State regulators can also be hesitant to support less conventional or known drinking water technologies. In a recent roundtable hosted by the U.S. Water Alliance and the Water and Wastewater Equipment Manufacturers Association (WWEMA), key policy makers, regulators, manufacturers, industry leaders, and others discussed ways to promote the development and adoption of innovative approaches and technologies within the water industry.
“The state regulators are fundamentally supportive of innovative technologies, as they are interested in improving water quality and growing the economy,” reads a report summarizing the discussion at the roundtable event. “At the same time, they are admittedly risk-averse as their positions are not structured in such a way that risk-taking is rewarded.”
What can be done to combat the risk-adverse nature of both the regulators and the technology purveyors?
Here are three ways technology manufactures and state regulators can work together to further the development and adoption of innovative drinking water solutions.
Ask And Answer The Right Questions
One of the barriers to state regulatory support of new technologies is a lack of communication between the provider and regulatory sides.
Technology providers often don’t fully understand what regulators are looking for before they ask them to support new innovations, says Taft. One way to make that easier is for regulators to develop a list of questions manufacturers should be ready to answer about their new technologies and provide that to the public.
“We need to make sure manufacturers have a good understanding of what the questions are going to be in a particular state before they propose something,” explains Taft.
The roundtable discussed some of the criteria state regulators are looking for when considering new technologies. According to the roundtable summary document, a new technology must offer improved environmental outcomes, incidental benefits, environmental justice benefits, or lower costs. They must “be a proven fit for the climate, conditions, operation, and maintenance for which they are intended, be presented with compelling results, and include terms in which the risk of adoption will be offset by a reliable and realistic fallback option if they don't.”

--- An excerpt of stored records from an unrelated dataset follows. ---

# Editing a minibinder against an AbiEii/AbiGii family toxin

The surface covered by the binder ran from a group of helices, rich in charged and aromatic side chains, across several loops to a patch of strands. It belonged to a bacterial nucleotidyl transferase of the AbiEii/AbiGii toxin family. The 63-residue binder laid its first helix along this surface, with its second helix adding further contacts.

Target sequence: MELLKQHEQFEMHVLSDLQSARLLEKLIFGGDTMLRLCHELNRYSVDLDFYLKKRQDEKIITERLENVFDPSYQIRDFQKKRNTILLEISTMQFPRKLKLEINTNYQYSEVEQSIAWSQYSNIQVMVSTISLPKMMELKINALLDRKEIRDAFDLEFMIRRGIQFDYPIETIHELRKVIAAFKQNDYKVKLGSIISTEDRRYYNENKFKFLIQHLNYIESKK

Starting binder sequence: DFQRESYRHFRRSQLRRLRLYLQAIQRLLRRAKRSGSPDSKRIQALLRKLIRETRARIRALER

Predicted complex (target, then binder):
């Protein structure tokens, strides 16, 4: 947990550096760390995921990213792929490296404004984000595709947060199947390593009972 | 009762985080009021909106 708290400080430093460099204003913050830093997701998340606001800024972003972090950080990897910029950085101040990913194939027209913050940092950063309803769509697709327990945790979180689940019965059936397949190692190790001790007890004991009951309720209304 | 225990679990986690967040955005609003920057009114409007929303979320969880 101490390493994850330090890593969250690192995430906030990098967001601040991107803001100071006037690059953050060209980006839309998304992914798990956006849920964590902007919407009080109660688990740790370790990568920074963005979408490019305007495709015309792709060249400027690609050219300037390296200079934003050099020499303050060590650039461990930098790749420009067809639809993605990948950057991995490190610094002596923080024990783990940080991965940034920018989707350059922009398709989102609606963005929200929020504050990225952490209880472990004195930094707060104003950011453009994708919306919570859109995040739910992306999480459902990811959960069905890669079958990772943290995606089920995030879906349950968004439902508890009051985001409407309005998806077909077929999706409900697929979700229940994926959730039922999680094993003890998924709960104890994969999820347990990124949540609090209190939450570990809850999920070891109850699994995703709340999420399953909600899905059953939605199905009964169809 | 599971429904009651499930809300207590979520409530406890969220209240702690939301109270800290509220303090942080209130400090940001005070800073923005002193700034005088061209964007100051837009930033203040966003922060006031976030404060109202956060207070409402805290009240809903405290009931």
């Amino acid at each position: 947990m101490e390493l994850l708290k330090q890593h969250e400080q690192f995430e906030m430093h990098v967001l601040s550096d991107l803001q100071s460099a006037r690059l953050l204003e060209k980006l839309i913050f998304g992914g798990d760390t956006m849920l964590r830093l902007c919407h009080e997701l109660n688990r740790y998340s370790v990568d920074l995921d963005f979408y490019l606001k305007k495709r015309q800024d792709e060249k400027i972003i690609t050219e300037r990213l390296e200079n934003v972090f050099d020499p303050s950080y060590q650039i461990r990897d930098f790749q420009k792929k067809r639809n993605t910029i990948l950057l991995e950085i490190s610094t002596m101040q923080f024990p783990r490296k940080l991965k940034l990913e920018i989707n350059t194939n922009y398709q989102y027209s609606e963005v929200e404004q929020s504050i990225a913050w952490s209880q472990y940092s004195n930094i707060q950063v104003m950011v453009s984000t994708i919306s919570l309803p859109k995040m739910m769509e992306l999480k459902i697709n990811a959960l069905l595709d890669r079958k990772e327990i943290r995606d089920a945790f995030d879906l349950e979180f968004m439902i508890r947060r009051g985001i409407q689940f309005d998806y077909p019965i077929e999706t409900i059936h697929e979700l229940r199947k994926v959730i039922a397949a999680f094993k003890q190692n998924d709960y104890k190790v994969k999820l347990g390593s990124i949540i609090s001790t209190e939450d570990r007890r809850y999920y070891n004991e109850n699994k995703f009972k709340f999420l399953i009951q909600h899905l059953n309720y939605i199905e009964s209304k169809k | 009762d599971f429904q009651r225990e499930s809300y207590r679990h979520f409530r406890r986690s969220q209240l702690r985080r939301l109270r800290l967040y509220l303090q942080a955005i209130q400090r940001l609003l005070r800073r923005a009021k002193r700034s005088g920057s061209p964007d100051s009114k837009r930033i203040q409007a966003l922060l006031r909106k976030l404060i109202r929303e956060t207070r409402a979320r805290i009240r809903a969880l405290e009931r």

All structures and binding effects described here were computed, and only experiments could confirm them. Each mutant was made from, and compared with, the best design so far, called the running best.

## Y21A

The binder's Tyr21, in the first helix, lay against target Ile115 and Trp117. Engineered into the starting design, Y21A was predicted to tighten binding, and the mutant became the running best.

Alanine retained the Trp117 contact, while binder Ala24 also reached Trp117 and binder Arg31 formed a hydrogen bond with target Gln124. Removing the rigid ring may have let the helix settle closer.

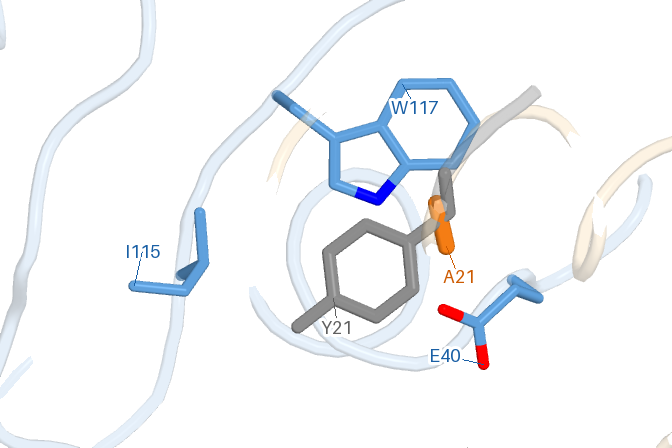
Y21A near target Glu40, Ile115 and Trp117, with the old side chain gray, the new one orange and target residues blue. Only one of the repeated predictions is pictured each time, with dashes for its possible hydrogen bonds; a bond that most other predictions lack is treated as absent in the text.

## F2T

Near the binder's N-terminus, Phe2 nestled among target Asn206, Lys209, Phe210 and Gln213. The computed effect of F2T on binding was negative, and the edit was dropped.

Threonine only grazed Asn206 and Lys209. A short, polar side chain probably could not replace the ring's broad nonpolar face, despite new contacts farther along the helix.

Regulators will be less likely to consider new technologies that have crashed before, require highly trained staff, meet community resistance, put a strain on an already burdened system, do not include a fallback plan, result in states getting “stuck” with the problem due to failure, are not permitted by state regulations, or those that require site-specific data where such data has not been developed or provided.
State-To-State Collaboration
Another barrier to innovation is the difficultly of transferring technology approvals from state to state.
“A manufacturer will have his technology approved in one state, but in a neighboring state they will have to go through the whole process again,” explains Taft. “The first state needs to take the technology through a more rigorous application process that could speed the path for the technology to be approved in a neighboring state.”
That goal is challenging, and will not happen overnight, says Taft. But improving communication between states is a step in the right direction. The ASDWA is considering creating websites where regulators can see recently approved technologies demonstrated in each state.
The EPA’s Water Technology Innovation Cluster program is another way that states can share information about new technologies. So far 12 regional groupings of businesses, government, research institutions, and other organizations focused on the future of water have been identified across the U.S. These clusters are working together to get new technologies off the ground across the country.
“The ASDWA is continuing to support the EPA cluster program and working to further it,” says Taft. “That really offers some promise and I think that there is a momentum around that we can build upon and take lessons learned from.”
Third-Party Certification
A lack of coordination in permitting between states also limits innovation. To combat this, ASDWA and other key policy makers are promoting third-party environmental and technical verification of emerging technologies.
“I think third-party certification needs to be a key consideration,” says Taft. “There needs to more groups that can examine a technology and put it through rigorous testing, and hold it to a high standard. That information then becomes very valuable to state regulators across the country.”